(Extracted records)
* * * *

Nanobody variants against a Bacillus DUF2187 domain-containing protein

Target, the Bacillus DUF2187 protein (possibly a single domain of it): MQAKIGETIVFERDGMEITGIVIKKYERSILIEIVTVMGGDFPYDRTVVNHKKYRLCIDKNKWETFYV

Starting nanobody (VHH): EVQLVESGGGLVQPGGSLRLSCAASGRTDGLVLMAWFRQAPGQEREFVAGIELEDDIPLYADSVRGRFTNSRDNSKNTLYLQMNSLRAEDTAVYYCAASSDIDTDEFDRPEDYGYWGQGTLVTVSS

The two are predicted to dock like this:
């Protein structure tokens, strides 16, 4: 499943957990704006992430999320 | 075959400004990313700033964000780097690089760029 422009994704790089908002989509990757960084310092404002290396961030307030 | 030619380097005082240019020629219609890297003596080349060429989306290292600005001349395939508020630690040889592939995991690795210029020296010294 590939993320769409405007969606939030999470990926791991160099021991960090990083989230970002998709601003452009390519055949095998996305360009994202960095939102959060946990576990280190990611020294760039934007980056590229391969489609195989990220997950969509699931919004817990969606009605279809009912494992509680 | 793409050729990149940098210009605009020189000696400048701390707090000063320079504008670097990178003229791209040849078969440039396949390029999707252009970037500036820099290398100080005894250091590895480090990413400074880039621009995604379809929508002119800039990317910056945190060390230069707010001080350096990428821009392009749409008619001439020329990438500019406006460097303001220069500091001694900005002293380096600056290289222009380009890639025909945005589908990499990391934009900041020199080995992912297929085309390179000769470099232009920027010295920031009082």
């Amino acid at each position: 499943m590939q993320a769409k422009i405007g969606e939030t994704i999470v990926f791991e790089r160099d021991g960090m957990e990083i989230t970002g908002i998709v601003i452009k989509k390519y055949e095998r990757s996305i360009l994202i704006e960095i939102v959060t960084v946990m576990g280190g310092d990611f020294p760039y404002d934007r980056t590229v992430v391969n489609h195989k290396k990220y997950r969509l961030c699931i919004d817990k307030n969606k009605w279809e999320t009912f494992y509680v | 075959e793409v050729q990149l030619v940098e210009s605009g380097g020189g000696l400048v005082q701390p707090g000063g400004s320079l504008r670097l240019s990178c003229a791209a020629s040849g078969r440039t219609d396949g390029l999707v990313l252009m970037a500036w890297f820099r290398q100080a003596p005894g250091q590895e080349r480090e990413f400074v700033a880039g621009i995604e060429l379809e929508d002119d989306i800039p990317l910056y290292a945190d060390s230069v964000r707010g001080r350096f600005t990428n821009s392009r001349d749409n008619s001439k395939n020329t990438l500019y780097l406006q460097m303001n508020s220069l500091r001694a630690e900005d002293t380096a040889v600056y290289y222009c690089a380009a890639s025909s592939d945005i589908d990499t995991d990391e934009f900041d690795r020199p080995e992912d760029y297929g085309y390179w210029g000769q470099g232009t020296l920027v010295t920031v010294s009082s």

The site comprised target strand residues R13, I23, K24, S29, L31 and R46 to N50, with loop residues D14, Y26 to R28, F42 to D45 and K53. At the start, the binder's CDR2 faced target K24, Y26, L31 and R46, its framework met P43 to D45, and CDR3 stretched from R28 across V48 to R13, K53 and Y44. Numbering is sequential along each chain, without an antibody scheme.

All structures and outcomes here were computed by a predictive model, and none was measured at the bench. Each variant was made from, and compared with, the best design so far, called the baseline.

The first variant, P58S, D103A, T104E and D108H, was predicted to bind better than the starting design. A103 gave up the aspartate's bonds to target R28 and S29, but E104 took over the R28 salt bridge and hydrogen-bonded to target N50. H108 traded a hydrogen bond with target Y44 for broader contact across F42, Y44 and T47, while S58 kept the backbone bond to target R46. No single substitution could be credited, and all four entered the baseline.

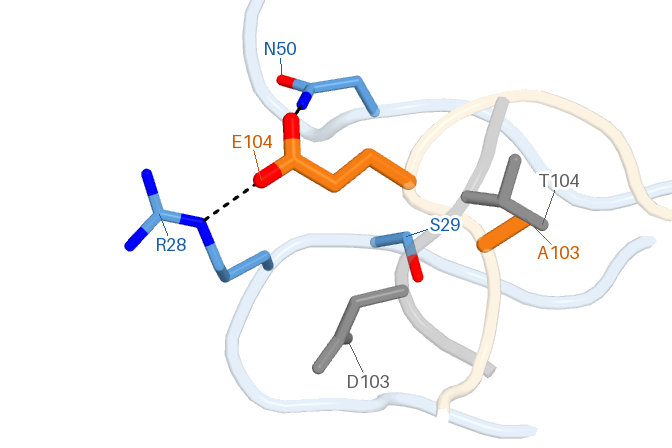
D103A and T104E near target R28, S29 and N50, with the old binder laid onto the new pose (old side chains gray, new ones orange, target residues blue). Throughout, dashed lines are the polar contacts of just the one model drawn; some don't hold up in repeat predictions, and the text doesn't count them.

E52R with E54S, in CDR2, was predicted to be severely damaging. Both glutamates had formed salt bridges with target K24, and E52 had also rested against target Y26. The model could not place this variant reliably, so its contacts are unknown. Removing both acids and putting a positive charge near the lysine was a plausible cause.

* * * *

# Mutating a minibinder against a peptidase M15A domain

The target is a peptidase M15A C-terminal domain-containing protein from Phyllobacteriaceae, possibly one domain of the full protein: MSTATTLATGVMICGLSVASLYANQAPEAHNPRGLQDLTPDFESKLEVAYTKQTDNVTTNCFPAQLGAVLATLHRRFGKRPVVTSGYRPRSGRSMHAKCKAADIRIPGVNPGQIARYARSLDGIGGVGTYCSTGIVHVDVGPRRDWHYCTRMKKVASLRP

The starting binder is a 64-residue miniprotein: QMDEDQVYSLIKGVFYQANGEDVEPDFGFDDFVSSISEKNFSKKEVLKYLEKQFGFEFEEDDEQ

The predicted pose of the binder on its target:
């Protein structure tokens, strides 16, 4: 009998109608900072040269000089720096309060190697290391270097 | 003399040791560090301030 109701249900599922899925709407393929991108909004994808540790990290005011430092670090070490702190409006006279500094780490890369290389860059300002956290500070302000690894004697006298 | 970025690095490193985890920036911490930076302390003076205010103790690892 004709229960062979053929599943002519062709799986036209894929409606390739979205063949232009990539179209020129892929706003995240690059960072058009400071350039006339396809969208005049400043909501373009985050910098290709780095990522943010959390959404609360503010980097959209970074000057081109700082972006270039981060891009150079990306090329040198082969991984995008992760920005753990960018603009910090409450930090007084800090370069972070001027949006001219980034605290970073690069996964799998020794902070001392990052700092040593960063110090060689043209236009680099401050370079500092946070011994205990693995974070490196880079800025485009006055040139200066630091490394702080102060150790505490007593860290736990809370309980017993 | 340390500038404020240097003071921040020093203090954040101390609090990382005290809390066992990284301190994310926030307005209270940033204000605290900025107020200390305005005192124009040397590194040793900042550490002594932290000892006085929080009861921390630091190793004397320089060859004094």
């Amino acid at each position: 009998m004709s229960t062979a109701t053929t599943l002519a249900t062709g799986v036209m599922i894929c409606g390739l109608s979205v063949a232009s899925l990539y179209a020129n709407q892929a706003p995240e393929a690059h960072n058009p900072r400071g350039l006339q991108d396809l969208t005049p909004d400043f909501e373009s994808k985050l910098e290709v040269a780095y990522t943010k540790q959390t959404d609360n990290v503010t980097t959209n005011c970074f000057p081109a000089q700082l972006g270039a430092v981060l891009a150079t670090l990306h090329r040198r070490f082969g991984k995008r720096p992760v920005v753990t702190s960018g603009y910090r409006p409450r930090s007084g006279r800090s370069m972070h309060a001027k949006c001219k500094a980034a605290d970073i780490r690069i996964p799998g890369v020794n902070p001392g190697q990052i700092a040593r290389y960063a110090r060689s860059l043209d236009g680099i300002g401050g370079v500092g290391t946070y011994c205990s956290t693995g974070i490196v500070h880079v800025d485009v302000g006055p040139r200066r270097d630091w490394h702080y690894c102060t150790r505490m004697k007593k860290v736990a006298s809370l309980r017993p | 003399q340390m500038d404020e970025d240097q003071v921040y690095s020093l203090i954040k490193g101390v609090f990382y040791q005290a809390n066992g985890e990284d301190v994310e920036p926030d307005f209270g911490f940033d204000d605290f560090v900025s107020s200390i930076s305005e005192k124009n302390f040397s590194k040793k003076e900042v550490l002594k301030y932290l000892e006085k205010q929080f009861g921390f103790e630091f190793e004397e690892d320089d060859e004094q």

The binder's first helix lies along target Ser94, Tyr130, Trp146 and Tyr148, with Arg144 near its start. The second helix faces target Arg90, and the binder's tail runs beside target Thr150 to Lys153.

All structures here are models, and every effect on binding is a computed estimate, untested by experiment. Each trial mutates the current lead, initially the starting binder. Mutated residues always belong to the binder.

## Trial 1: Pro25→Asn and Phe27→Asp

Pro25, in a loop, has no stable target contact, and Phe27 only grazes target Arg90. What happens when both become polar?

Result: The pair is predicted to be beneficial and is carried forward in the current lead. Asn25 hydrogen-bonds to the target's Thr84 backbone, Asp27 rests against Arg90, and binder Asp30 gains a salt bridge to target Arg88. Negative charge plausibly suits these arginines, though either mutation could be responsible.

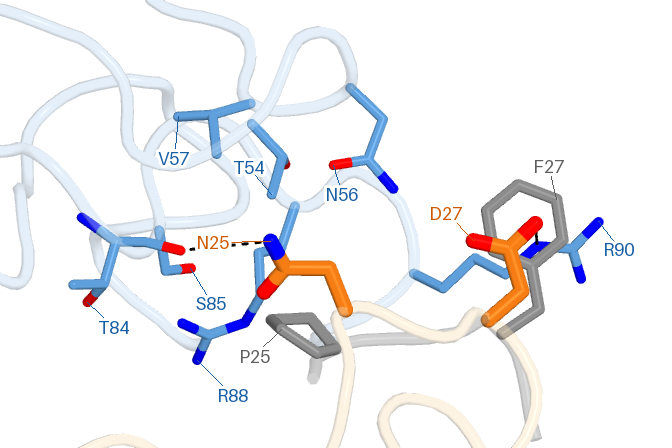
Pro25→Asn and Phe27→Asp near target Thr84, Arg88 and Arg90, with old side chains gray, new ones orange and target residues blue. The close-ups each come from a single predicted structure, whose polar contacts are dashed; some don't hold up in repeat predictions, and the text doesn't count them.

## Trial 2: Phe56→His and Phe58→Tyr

* * * *

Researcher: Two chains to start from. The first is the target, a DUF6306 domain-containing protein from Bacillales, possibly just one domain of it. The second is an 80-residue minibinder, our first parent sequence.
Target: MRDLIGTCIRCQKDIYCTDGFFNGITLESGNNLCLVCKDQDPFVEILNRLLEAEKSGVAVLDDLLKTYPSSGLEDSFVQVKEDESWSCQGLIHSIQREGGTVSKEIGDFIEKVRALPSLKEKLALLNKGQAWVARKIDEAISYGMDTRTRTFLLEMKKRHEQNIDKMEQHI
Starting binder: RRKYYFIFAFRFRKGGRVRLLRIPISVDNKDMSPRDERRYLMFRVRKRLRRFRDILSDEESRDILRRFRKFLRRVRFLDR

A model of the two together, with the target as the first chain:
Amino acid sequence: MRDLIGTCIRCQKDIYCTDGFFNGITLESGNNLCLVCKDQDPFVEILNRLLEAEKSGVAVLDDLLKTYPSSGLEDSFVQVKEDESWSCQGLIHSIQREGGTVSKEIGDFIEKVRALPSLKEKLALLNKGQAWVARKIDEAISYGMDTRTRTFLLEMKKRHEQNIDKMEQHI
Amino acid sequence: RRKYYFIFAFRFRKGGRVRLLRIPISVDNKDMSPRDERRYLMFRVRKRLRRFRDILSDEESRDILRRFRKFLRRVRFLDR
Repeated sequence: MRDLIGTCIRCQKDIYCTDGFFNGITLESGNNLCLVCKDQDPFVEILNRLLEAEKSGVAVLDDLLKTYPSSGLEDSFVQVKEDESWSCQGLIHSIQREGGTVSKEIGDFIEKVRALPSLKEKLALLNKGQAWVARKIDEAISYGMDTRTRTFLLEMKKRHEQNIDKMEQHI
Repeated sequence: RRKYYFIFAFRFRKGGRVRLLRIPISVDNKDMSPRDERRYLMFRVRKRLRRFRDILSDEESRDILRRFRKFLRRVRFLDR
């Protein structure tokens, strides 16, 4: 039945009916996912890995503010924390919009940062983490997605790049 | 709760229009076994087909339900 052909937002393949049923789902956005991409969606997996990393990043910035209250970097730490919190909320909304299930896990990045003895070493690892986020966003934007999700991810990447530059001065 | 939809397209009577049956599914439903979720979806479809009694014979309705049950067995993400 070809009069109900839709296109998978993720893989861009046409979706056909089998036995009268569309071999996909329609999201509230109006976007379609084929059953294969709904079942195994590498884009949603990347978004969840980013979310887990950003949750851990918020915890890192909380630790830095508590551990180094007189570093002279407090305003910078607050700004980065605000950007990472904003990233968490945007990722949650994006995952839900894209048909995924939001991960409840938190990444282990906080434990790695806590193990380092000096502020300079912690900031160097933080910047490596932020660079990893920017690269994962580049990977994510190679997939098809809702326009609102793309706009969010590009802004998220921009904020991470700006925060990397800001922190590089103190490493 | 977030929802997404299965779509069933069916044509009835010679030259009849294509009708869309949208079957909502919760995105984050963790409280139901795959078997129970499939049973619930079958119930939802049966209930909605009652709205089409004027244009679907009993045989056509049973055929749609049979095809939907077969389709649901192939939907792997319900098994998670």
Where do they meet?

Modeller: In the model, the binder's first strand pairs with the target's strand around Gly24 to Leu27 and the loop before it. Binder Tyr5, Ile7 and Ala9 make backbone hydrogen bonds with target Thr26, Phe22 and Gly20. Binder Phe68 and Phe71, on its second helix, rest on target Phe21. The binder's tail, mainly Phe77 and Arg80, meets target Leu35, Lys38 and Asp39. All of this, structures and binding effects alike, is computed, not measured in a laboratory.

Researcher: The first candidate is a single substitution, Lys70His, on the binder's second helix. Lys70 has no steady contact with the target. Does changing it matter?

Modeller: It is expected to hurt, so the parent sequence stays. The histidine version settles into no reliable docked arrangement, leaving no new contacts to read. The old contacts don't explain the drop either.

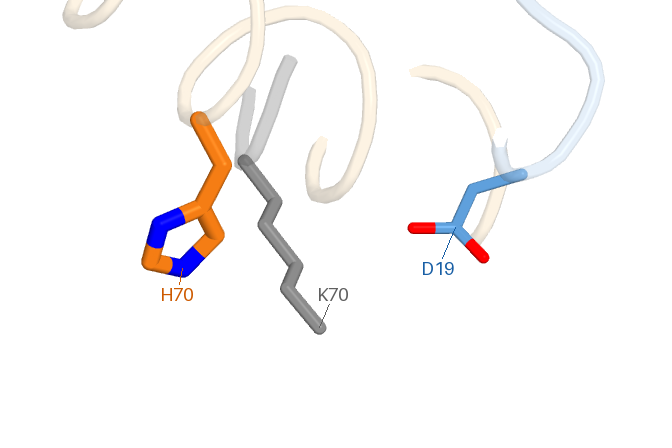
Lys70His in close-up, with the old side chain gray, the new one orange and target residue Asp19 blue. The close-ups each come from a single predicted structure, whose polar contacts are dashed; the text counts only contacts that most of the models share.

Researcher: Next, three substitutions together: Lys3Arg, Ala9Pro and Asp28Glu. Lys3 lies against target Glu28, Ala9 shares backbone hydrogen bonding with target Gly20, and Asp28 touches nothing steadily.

* * * *

Work to complete –
Copy the lines of the data above exactly as written, beginning with the line containing "Modeller: In the" and ending with the line containing "Modeller: It is", and leave out all other lines.

Output –
Modeller: In the model, the binder's first strand pairs with the target's strand around Gly24 to Leu27 and the loop before it. Binder Tyr5, Ile7 and Ala9 make backbone hydrogen bonds with target Thr26, Phe22 and Gly20. Binder Phe68 and Phe71, on its second helix, rest on target Phe21. The binder's tail, mainly Phe77 and Arg80, meets target Leu35, Lys38 and Asp39. All of this, structures and binding effects alike, is computed, not measured in a laboratory.

Researcher: The first candidate is a single substitution, Lys70His, on the binder's second helix. Lys70 has no steady contact with the target. Does changing it matter?

Modeller: It is expected to hurt, so the parent sequence stays. The histidine version settles into no reliable docked arrangement, leaving no new contacts to read. The old contacts don't explain the drop either.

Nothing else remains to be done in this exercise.